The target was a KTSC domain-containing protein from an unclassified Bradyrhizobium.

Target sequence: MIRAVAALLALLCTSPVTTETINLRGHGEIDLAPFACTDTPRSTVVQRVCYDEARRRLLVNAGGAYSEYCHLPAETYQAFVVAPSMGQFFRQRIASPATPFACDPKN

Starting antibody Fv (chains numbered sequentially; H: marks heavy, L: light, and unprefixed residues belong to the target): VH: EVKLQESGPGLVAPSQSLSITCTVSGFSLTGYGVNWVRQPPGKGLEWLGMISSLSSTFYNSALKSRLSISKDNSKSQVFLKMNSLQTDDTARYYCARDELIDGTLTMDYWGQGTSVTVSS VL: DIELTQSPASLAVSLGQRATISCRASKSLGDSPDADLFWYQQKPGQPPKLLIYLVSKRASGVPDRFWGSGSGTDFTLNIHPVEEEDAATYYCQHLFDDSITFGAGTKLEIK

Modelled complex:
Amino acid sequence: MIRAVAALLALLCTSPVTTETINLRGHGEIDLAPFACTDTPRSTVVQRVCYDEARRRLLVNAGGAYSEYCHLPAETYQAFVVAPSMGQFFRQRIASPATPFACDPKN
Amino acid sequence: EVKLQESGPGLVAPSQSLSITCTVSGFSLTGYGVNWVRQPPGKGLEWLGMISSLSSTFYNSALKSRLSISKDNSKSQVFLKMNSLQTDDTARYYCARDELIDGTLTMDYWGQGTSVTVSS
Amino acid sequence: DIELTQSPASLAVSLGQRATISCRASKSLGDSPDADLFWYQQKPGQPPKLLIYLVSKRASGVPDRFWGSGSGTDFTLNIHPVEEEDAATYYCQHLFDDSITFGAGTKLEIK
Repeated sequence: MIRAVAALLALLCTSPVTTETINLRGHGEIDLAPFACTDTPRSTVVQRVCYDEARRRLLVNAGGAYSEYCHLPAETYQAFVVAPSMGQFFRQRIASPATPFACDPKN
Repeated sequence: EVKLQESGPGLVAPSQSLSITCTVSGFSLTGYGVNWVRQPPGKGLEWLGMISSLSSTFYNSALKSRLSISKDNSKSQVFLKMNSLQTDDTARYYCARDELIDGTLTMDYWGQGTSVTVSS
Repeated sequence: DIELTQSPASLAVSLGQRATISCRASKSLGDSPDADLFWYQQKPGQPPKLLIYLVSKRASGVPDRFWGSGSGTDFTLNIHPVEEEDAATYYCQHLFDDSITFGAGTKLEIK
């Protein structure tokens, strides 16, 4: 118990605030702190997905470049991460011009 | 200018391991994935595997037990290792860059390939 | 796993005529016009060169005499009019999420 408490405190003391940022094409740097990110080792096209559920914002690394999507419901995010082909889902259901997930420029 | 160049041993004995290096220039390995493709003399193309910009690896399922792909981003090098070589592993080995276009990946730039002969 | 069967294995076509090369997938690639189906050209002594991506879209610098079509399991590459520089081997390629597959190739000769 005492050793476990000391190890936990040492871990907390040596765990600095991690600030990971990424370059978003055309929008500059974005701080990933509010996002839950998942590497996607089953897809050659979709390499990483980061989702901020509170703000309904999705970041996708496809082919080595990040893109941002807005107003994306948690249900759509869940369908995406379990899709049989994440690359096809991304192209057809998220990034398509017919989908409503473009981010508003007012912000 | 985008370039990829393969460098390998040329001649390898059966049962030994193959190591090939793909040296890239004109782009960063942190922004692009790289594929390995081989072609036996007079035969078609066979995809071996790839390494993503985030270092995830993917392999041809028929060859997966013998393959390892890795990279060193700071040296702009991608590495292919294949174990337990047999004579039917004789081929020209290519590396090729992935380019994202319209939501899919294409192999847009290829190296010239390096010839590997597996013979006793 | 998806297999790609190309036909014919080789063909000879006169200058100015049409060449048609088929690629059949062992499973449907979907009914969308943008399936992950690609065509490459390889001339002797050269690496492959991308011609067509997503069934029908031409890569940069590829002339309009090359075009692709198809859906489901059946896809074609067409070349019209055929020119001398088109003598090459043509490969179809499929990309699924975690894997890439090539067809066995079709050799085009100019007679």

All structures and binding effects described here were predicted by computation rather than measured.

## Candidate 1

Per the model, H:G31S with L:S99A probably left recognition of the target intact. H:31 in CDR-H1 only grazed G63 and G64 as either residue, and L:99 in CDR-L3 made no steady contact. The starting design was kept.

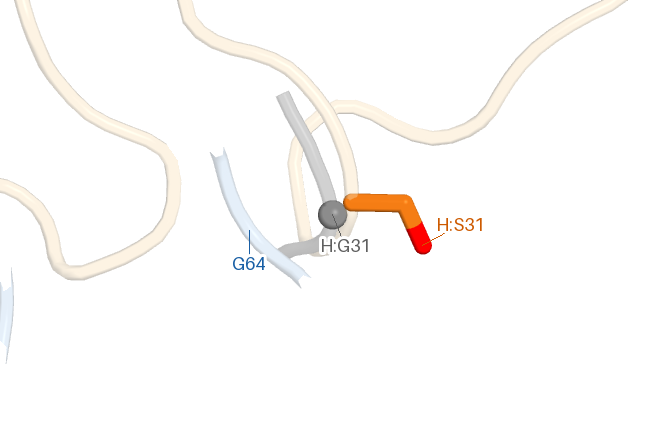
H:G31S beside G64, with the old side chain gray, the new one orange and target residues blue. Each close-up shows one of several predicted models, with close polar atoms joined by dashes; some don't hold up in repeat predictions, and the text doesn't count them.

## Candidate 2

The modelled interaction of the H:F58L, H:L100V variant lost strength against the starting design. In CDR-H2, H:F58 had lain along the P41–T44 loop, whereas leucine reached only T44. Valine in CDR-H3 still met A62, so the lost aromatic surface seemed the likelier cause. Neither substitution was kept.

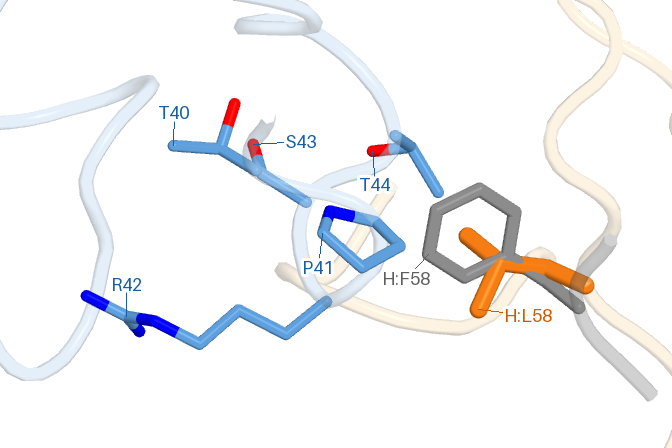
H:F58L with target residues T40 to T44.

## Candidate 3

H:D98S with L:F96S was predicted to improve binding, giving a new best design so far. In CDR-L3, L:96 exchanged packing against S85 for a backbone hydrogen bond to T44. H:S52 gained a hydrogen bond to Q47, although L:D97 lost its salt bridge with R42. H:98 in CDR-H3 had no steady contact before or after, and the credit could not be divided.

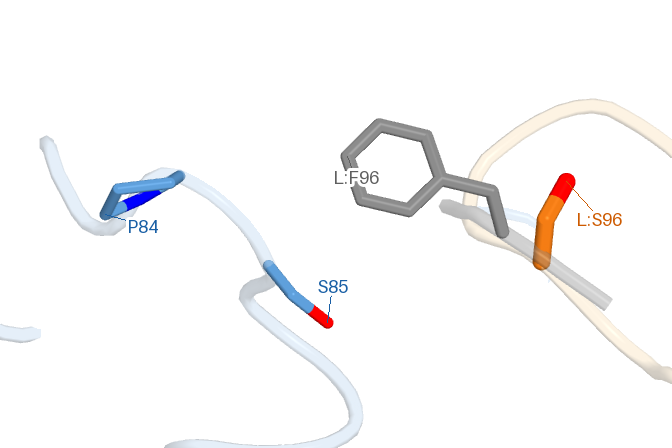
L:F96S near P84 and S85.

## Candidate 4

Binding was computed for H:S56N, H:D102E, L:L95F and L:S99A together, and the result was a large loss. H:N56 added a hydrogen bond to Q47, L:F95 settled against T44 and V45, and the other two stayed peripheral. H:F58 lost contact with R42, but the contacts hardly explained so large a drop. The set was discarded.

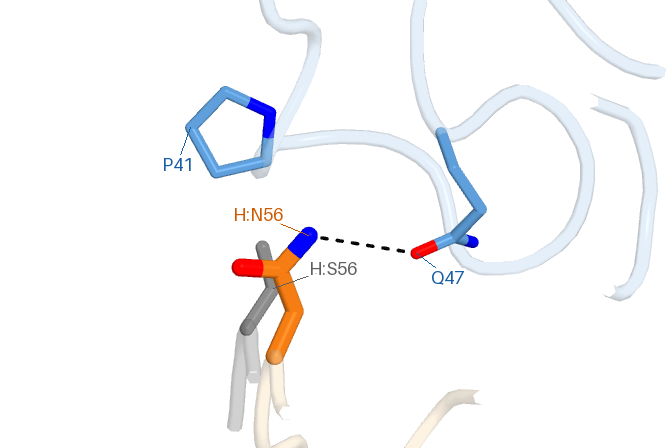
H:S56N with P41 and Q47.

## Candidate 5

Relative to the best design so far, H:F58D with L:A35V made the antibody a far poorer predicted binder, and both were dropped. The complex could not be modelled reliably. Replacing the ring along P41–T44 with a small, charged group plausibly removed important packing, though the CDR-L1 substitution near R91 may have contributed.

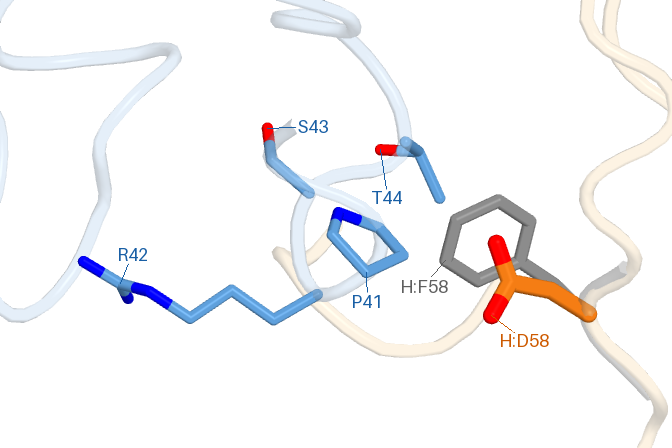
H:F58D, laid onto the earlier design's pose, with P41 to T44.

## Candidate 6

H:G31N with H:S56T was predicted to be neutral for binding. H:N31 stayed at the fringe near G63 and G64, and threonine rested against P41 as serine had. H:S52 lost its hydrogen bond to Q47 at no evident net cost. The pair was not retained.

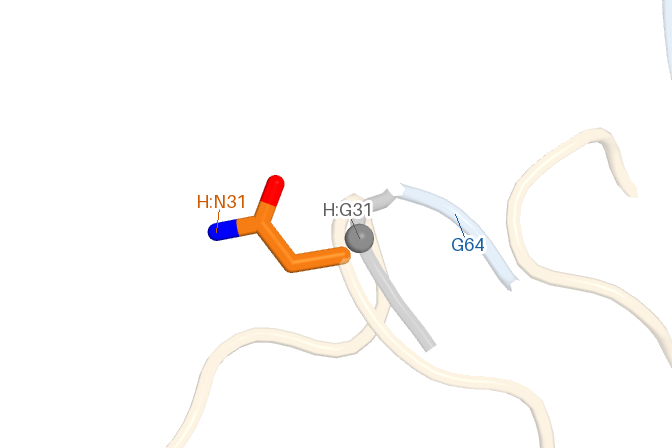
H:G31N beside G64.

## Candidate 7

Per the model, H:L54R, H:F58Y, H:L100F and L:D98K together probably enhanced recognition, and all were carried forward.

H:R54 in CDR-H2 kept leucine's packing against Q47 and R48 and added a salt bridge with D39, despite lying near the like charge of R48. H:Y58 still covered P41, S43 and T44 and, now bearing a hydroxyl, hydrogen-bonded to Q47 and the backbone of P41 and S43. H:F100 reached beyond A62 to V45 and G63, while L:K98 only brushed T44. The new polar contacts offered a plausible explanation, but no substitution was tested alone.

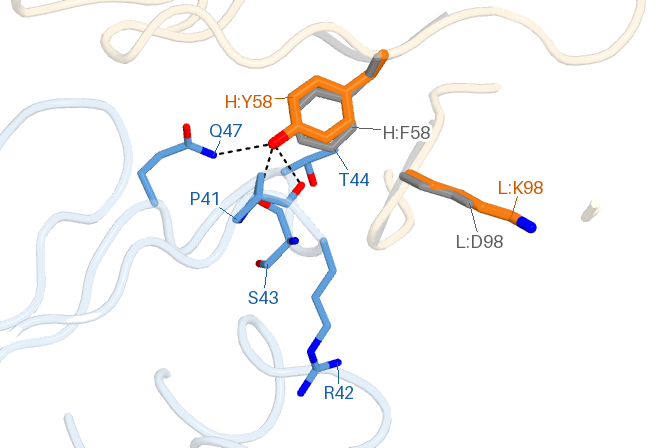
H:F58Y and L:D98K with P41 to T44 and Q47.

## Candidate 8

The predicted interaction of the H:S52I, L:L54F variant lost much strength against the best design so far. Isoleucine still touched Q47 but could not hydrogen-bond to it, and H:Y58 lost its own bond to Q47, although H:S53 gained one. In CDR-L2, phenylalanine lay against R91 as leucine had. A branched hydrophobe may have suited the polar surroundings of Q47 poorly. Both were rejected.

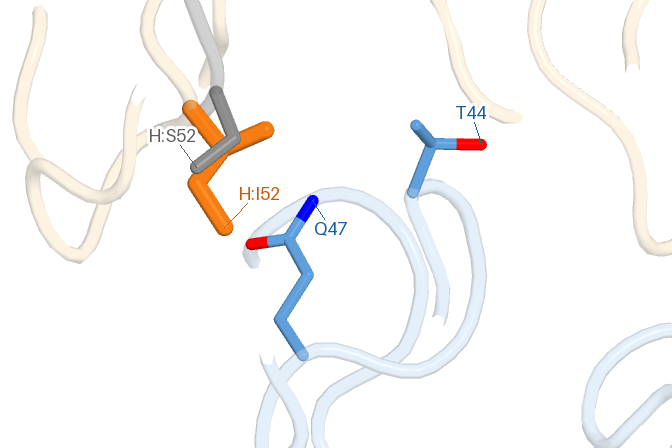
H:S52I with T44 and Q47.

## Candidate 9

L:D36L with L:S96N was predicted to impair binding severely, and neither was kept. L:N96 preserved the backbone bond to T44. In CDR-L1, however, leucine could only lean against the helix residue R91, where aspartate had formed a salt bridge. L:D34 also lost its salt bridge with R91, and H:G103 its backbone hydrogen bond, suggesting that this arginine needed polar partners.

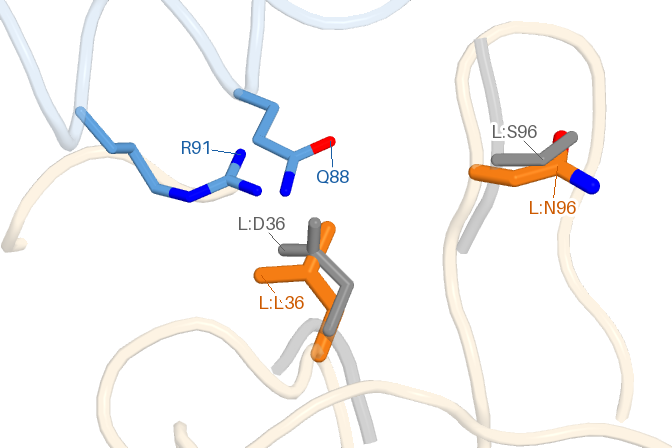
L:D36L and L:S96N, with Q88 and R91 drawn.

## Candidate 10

What you should do:
Give back the material word for word, without images.

Exercise output:
The target was a KTSC domain-containing protein from an unclassified Bradyrhizobium.

Target sequence: MIRAVAALLALLCTSPVTTETINLRGHGEIDLAPFACTDTPRSTVVQRVCYDEARRRLLVNAGGAYSEYCHLPAETYQAFVVAPSMGQFFRQRIASPATPFACDPKN

Starting antibody Fv (chains numbered sequentially; H: marks heavy, L: light, and unprefixed residues belong to the target): VH: EVKLQESGPGLVAPSQSLSITCTVSGFSLTGYGVNWVRQPPGKGLEWLGMISSLSSTFYNSALKSRLSISKDNSKSQVFLKMNSLQTDDTARYYCARDELIDGTLTMDYWGQGTSVTVSS VL: DIELTQSPASLAVSLGQRATISCRASKSLGDSPDADLFWYQQKPGQPPKLLIYLVSKRASGVPDRFWGSGSGTDFTLNIHPVEEEDAATYYCQHLFDDSITFGAGTKLEIK

Modelled complex:
Amino acid sequence: MIRAVAALLALLCTSPVTTETINLRGHGEIDLAPFACTDTPRSTVVQRVCYDEARRRLLVNAGGAYSEYCHLPAETYQAFVVAPSMGQFFRQRIASPATPFACDPKN
Amino acid sequence: EVKLQESGPGLVAPSQSLSITCTVSGFSLTGYGVNWVRQPPGKGLEWLGMISSLSSTFYNSALKSRLSISKDNSKSQVFLKMNSLQTDDTARYYCARDELIDGTLTMDYWGQGTSVTVSS
Amino acid sequence: DIELTQSPASLAVSLGQRATISCRASKSLGDSPDADLFWYQQKPGQPPKLLIYLVSKRASGVPDRFWGSGSGTDFTLNIHPVEEEDAATYYCQHLFDDSITFGAGTKLEIK
Repeated sequence: MIRAVAALLALLCTSPVTTETINLRGHGEIDLAPFACTDTPRSTVVQRVCYDEARRRLLVNAGGAYSEYCHLPAETYQAFVVAPSMGQFFRQRIASPATPFACDPKN
Repeated sequence: EVKLQESGPGLVAPSQSLSITCTVSGFSLTGYGVNWVRQPPGKGLEWLGMISSLSSTFYNSALKSRLSISKDNSKSQVFLKMNSLQTDDTARYYCARDELIDGTLTMDYWGQGTSVTVSS
Repeated sequence: DIELTQSPASLAVSLGQRATISCRASKSLGDSPDADLFWYQQKPGQPPKLLIYLVSKRASGVPDRFWGSGSGTDFTLNIHPVEEEDAATYYCQHLFDDSITFGAGTKLEIK
């Protein structure tokens, strides 16, 4: 118990605030702190997905470049991460011009 | 200018391991994935595997037990290792860059390939 | 796993005529016009060169005499009019999420 408490405190003391940022094409740097990110080792096209559920914002690394999507419901995010082909889902259901997930420029 | 160049041993004995290096220039390995493709003399193309910009690896399922792909981003090098070589592993080995276009990946730039002969 | 069967294995076509090369997938690639189906050209002594991506879209610098079509399991590459520089081997390629597959190739000769 005492050793476990000391190890936990040492871990907390040596765990600095991690600030990971990424370059978003055309929008500059974005701080990933509010996002839950998942590497996607089953897809050659979709390499990483980061989702901020509170703000309904999705970041996708496809082919080595990040893109941002807005107003994306948690249900759509869940369908995406379990899709049989994440690359096809991304192209057809998220990034398509017919989908409503473009981010508003007012912000 | 985008370039990829393969460098390998040329001649390898059966049962030994193959190591090939793909040296890239004109782009960063942190922004692009790289594929390995081989072609036996007079035969078609066979995809071996790839390494993503985030270092995830993917392999041809028929060859997966013998393959390892890795990279060193700071040296702009991608590495292919294949174990337990047999004579039917004789081929020209290519590396090729992935380019994202319209939501899919294409192999847009290829190296010239390096010839590997597996013979006793 | 998806297999790609190309036909014919080789063909000879006169200058100015049409060449048609088929690629059949062992499973449907979907009914969308943008399936992950690609065509490459390889001339002797050269690496492959991308011609067509997503069934029908031409890569940069590829002339309009090359075009692709198809859906489901059946896809074609067409070349019209055929020119001398088109003598090459043509490969179809499929990309699924975690894997890439090539067809066995079709050799085009100019007679």

All structures and binding effects described here were predicted by computation rather than measured.

## Candidate 1

Per the model, H:G31S with L:S99A probably left recognition of the target intact. H:31 in CDR-H1 only grazed G63 and G64 as either residue, and L:99 in CDR-L3 made no steady contact. The starting design was kept.

H:G31S beside G64, with the old side chain gray, the new one orange and target residues blue. Each close-up shows one of several predicted models, with close polar atoms joined by dashes; some don't hold up in repeat predictions, and the text doesn't count them.

## Candidate 2

The modelled interaction of the H:F58L, H:L100V variant lost strength against the starting design. In CDR-H2, H:F58 had lain along the P41–T44 loop, whereas leucine reached only T44. Valine in CDR-H3 still met A62, so the lost aromatic surface seemed the likelier cause. Neither substitution was kept.

H:F58L with target residues T40 to T44.

## Candidate 3

H:D98S with L:F96S was predicted to improve binding, giving a new best design so far. In CDR-L3, L:96 exchanged packing against S85 for a backbone hydrogen bond to T44. H:S52 gained a hydrogen bond to Q47, although L:D97 lost its salt bridge with R42. H:98 in CDR-H3 had no steady contact before or after, and the credit could not be divided.

L:F96S near P84 and S85.

## Candidate 4

Binding was computed for H:S56N, H:D102E, L:L95F and L:S99A together, and the result was a large loss. H:N56 added a hydrogen bond to Q47, L:F95 settled against T44 and V45, and the other two stayed peripheral. H:F58 lost contact with R42, but the contacts hardly explained so large a drop. The set was discarded.

H:S56N with P41 and Q47.

## Candidate 5

Relative to the best design so far, H:F58D with L:A35V made the antibody a far poorer predicted binder, and both were dropped. The complex could not be modelled reliably. Replacing the ring along P41–T44 with a small, charged group plausibly removed important packing, though the CDR-L1 substitution near R91 may have contributed.

H:F58D, laid onto the earlier design's pose, with P41 to T44.

## Candidate 6

H:G31N with H:S56T was predicted to be neutral for binding. H:N31 stayed at the fringe near G63 and G64, and threonine rested against P41 as serine had. H:S52 lost its hydrogen bond to Q47 at no evident net cost. The pair was not retained.

H:G31N beside G64.

## Candidate 7

Per the model, H:L54R, H:F58Y, H:L100F and L:D98K together probably enhanced recognition, and all were carried forward.

H:R54 in CDR-H2 kept leucine's packing against Q47 and R48 and added a salt bridge with D39, despite lying near the like charge of R48. H:Y58 still covered P41, S43 and T44 and, now bearing a hydroxyl, hydrogen-bonded to Q47 and the backbone of P41 and S43. H:F100 reached beyond A62 to V45 and G63, while L:K98 only brushed T44. The new polar contacts offered a plausible explanation, but no substitution was tested alone.

H:F58Y and L:D98K with P41 to T44 and Q47.

## Candidate 8

The predicted interaction of the H:S52I, L:L54F variant lost much strength against the best design so far. Isoleucine still touched Q47 but could not hydrogen-bond to it, and H:Y58 lost its own bond to Q47, although H:S53 gained one. In CDR-L2, phenylalanine lay against R91 as leucine had. A branched hydrophobe may have suited the polar surroundings of Q47 poorly. Both were rejected.

H:S52I with T44 and Q47.

## Candidate 9

L:D36L with L:S96N was predicted to impair binding severely, and neither was kept. L:N96 preserved the backbone bond to T44. In CDR-L1, however, leucine could only lean against the helix residue R91, where aspartate had formed a salt bridge. L:D34 also lost its salt bridge with R91, and H:G103 its backbone hydrogen bond, suggesting that this arginine needed polar partners.

L:D36L and L:S96N, with Q88 and R91 drawn.

## Candidate 10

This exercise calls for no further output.